Sejauh ini Tundjung mengungkap masih ditemukan pelanggaran yang dilakukan oleh para pemakai jalan saat PSBB. Seperti halnya tidak mengunakan masker hingga kendaraan yang melebihi kapasitas anjuran sebanyak 50 persen.
"Untuk pelanggarannya masih ada. Tapi tidak terlalu banyak. Yang tidak pakai masker sedikit sekali," jelas Tundjung. "Yang sulit terdekteksi adalah tujuannya yang tidak jelas. Karena kita untuk memeriksa semua yang masuk itu akan menimbulkan antrean panjang. Jadi selektif saja, yang kelihat mencurigakan diberhentikan."

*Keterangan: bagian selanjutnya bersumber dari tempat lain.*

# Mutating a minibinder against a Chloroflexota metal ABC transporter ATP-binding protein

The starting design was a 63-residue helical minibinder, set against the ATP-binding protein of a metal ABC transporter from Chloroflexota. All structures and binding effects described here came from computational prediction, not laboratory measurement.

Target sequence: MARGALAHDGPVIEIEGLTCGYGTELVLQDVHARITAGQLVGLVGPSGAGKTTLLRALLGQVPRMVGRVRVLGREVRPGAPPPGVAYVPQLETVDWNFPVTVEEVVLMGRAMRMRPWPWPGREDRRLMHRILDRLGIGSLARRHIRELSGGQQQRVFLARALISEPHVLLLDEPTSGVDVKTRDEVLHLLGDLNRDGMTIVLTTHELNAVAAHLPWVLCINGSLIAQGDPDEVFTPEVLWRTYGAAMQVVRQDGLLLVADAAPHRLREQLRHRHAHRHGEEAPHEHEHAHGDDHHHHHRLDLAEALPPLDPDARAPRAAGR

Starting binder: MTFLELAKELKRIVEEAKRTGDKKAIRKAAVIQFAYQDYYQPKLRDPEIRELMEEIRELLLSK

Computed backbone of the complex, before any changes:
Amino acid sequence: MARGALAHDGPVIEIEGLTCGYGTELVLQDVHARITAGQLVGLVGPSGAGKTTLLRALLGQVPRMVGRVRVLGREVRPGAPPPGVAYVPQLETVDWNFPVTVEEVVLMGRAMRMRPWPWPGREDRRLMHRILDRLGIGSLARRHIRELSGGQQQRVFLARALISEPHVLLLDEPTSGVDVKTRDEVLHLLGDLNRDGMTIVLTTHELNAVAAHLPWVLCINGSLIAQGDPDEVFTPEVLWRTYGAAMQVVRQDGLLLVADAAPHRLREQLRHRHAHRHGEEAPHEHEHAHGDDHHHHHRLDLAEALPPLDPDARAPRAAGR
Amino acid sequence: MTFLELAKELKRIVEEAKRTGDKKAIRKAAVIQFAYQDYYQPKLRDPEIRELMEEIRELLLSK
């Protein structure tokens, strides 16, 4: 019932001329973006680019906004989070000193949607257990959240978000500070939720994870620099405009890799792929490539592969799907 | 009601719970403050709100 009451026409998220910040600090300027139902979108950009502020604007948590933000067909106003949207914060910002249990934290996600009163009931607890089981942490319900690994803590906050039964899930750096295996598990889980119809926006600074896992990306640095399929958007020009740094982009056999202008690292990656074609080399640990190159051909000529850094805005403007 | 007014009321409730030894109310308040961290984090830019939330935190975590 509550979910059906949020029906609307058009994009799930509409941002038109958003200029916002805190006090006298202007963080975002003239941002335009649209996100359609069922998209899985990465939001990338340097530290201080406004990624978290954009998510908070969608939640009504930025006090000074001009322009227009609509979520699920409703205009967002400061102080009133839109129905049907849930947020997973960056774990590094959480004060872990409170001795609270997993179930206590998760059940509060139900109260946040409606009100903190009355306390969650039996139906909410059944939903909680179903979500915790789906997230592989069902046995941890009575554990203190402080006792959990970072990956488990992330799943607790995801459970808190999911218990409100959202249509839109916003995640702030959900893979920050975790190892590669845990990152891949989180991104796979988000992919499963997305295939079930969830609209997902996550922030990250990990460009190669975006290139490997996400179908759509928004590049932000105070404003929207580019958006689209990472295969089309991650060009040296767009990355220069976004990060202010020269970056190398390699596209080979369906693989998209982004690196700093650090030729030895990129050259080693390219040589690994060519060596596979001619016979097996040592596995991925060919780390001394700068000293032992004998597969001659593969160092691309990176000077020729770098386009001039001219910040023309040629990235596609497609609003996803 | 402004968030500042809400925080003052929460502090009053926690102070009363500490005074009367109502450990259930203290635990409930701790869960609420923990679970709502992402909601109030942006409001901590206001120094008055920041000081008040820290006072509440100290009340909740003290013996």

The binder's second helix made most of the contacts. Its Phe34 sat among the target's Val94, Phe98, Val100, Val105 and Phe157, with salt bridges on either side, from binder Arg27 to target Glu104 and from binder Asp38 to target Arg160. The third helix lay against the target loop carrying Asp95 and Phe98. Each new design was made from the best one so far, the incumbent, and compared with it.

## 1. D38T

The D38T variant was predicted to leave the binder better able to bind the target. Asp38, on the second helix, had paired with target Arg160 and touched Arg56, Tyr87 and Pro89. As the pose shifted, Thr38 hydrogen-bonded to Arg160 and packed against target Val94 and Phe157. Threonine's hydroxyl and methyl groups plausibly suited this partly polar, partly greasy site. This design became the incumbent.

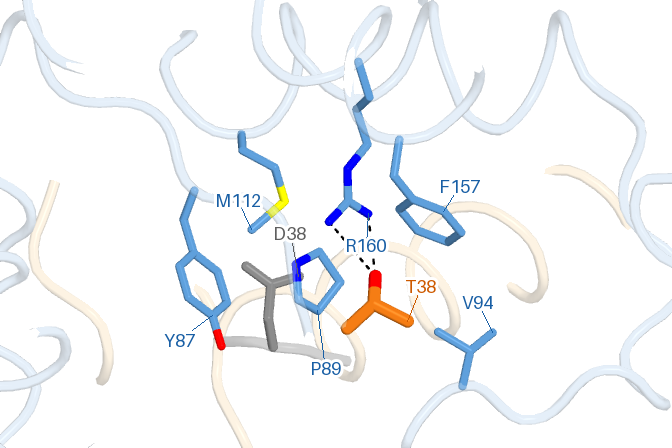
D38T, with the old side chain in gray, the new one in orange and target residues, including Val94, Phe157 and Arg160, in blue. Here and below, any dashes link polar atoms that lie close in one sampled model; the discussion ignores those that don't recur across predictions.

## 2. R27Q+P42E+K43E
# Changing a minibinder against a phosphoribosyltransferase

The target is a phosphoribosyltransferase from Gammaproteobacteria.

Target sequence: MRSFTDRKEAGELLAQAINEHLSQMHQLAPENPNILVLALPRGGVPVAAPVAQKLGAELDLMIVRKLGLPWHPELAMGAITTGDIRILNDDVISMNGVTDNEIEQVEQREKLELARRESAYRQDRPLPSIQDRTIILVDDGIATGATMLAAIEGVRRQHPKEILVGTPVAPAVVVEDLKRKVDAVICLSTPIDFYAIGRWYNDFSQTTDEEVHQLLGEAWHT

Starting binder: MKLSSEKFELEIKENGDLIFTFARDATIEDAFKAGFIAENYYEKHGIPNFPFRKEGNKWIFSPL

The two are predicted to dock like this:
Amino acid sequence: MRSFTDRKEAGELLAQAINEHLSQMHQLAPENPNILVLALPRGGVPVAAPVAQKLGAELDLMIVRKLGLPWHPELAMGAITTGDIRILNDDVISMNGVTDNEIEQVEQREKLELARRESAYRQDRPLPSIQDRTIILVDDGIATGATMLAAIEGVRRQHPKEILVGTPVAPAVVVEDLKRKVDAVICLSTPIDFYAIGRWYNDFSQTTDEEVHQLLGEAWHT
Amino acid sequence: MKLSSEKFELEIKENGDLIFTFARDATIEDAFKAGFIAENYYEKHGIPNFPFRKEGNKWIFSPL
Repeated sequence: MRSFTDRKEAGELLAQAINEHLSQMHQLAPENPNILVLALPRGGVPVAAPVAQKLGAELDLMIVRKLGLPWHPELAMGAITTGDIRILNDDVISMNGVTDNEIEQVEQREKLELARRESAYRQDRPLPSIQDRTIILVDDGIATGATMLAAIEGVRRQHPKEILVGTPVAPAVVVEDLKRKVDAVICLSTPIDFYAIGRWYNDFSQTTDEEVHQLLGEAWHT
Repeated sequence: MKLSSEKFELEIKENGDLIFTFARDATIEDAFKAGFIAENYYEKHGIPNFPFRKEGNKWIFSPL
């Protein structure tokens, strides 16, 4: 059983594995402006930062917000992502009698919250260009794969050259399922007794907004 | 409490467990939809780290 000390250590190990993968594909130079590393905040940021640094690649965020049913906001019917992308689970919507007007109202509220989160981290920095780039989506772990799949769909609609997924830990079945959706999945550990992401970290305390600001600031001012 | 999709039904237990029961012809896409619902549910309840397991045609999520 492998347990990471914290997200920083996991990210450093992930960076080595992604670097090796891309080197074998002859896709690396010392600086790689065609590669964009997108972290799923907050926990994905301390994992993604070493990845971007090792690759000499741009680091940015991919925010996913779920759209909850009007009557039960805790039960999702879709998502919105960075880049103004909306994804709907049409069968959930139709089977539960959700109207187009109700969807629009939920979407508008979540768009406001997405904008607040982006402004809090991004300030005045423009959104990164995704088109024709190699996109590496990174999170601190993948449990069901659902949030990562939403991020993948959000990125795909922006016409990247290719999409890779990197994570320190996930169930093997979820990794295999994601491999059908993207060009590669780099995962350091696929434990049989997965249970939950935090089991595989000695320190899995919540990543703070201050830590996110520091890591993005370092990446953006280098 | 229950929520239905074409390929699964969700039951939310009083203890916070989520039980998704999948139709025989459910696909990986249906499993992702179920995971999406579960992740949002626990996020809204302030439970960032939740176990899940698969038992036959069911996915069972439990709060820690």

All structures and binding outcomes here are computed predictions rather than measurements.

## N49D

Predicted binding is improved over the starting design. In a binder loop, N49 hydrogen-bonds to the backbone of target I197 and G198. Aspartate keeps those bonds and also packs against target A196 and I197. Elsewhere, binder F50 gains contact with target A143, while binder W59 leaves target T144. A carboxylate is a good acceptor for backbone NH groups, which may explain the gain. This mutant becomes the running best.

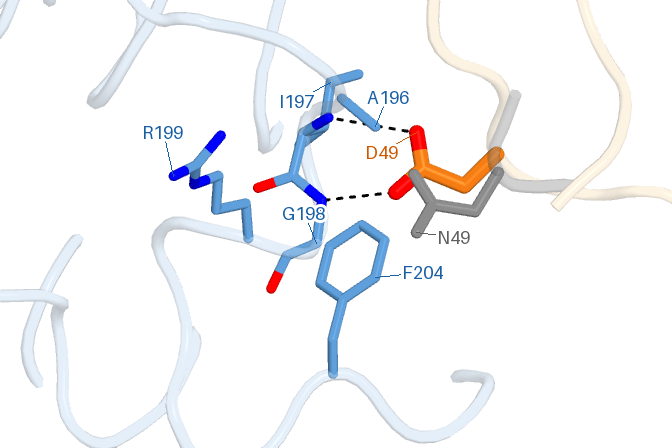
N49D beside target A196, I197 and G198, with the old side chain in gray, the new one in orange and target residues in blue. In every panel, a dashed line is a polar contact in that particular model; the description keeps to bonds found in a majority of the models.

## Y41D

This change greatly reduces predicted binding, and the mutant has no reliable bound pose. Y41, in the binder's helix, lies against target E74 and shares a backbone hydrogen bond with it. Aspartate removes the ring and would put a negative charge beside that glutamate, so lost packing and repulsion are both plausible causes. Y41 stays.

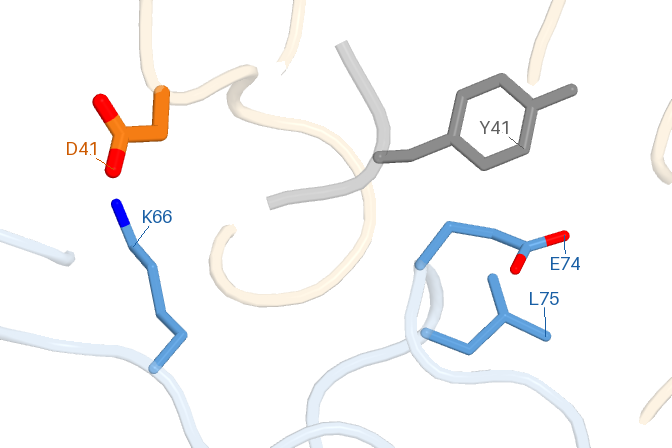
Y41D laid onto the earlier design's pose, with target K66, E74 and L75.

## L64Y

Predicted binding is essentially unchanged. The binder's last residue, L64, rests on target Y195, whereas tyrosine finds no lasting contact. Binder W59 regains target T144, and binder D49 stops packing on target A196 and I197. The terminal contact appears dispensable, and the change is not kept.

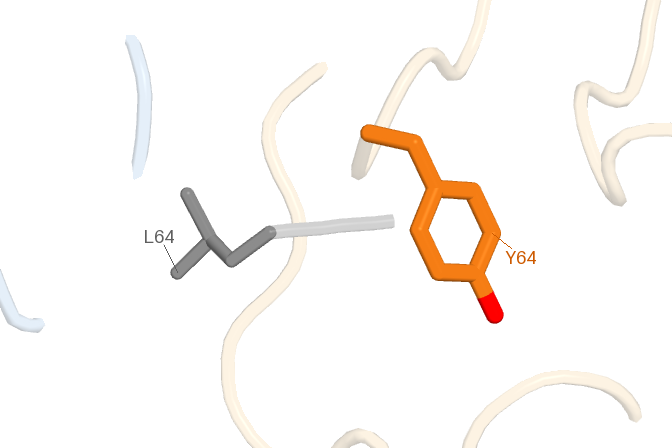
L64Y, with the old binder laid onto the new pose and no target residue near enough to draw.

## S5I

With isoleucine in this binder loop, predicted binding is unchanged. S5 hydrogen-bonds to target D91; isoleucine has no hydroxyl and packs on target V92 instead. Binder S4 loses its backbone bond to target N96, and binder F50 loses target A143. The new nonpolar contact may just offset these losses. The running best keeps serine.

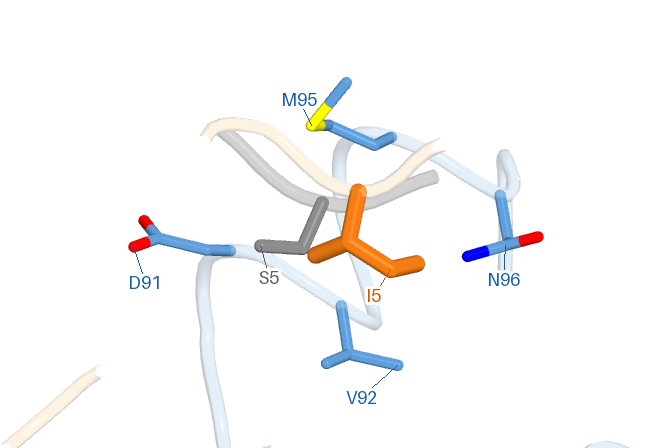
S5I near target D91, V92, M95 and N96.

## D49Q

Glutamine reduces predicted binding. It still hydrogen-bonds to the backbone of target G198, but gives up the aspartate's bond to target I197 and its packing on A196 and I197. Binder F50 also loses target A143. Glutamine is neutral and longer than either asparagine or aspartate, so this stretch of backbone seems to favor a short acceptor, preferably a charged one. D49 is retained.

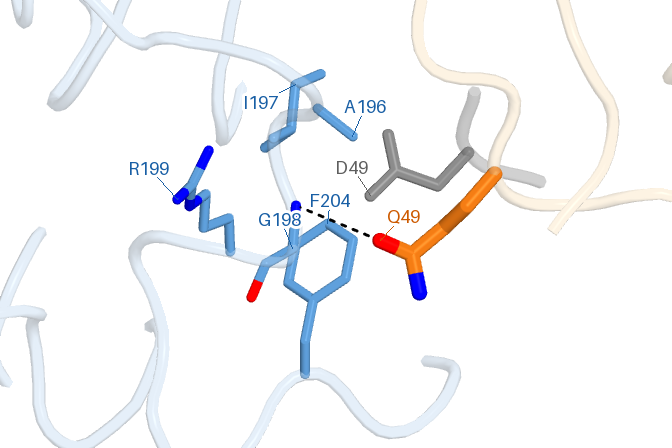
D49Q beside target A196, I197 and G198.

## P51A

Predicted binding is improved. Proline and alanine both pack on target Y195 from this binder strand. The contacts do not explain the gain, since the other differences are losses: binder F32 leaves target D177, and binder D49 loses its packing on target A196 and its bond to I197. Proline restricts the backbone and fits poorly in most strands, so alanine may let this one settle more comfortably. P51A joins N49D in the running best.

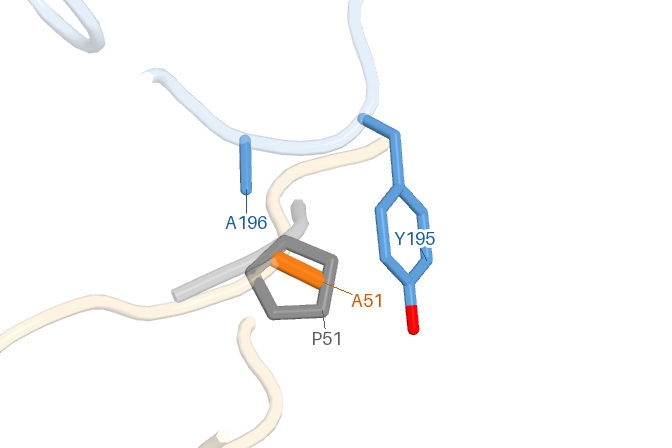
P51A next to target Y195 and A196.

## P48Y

Menurut keterangan, petugas Dishub dan polisi terlihat berlari sampai berteriak saat mendapati pengendara motor yang tidak mengenakan masker di jalan. Mereka pun langsung diberhentikan dan diminta untuk menggunakan masker, sedangkan yang tidak punya diputar balikkan. Untuk diketahui saat ini di jlaur Ahmad Yani sudah dipasang otomatis untuk lajur mobil sehingga membuat laju kendaraan menjadi melambat.